7/12/12

Place

I recently spent a week in New Mexico taking a writing class. Jumping from big eastern city to big rural desert and then back again was disorienting-- the place that I am plays a huge role in how I think of myself and of the world around me. But it was not disorienting in the way I had expected. I thought I would get to the desert and wonder why I was living in the city at all, when desert seems to fit me so well. Rather, I found myself making some peace with New York.

So, while the following poem-thing isn't directly in line with the contents of this blog, when I look back at what I wrote that week, this one seems important to my thinking, spiritual or otherwise.





Radio

Today it was the a.m. radio, murmuring news into my tent from the trailer next door, from where the man stood at the tiny kitchen window, washing his breakfast plate with slow circles of the rag.

The radio was not talking sense, rather, it was burbling like scratchy water, it was awakening me to something outside of myself, it was letting me know that I had let myself sleep in, something I will not do so often.

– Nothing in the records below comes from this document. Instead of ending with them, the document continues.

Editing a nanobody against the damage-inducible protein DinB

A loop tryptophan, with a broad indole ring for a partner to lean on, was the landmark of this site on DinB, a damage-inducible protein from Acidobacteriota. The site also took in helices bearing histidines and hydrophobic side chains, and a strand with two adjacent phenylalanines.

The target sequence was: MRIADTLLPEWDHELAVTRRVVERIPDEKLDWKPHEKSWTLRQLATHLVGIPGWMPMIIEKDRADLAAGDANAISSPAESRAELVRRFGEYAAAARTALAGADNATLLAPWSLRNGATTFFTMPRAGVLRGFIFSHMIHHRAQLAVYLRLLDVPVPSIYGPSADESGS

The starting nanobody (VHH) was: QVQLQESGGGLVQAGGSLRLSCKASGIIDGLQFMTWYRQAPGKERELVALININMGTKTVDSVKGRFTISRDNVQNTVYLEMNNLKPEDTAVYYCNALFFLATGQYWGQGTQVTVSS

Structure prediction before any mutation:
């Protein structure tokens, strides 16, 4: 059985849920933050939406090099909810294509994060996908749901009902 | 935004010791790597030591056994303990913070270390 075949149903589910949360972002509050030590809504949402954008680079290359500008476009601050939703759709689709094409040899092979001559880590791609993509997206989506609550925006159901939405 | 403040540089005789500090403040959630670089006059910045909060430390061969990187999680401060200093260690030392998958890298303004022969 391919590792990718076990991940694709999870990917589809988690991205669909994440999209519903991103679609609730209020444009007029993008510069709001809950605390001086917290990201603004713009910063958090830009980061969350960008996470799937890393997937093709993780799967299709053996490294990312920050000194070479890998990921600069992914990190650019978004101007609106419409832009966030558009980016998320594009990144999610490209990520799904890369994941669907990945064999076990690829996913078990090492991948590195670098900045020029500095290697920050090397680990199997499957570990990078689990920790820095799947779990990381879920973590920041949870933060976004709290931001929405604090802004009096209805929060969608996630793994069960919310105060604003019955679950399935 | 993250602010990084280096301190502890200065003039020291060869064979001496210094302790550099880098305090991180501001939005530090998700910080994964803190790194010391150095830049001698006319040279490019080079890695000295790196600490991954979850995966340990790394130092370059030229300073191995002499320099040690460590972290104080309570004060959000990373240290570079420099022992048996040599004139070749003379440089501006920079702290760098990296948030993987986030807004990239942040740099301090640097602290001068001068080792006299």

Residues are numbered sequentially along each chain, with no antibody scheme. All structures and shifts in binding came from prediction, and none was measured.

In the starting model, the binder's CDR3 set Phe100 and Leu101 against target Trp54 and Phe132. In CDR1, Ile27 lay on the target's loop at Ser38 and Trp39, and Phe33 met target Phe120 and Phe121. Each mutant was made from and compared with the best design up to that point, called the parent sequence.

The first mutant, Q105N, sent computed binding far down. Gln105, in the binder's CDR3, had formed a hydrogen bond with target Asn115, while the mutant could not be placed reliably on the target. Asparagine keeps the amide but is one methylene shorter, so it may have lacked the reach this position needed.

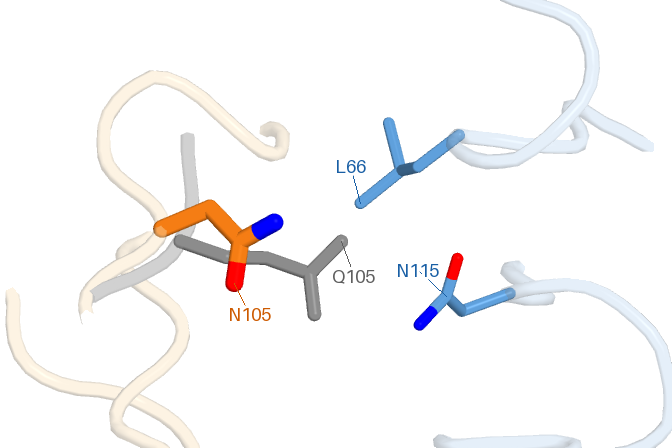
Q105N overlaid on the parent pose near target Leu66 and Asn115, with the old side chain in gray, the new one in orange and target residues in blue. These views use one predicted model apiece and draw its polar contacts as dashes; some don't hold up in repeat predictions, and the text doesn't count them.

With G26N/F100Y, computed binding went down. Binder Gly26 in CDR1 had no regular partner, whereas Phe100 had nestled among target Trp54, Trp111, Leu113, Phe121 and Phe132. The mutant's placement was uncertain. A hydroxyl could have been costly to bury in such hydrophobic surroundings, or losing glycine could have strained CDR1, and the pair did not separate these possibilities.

The sound was a strange tangle of red dirt and people walking on red dirt in sandals, it was nature and manmade, it made me remember that morning in the dunes and in the city hold some frequencies that are the same, that I do not let myself rest enough in either, that the morning of both places lift the fog of my mood just like the sun lifts up the mist that curled around the hills and the roof tops before dawn.

Yes, a radio is playing in a desert and it reminds me of 126th street, of buses backing up and the murmur of children walking themselves to school, and someone in the kitchen washing her breakfast plate with slow circles of a rag, and I do not mind the memory, I find that I can be pleased with either morning, that as hard as I try to separate these places they will twist and weave in my half-formed thoughts of waking.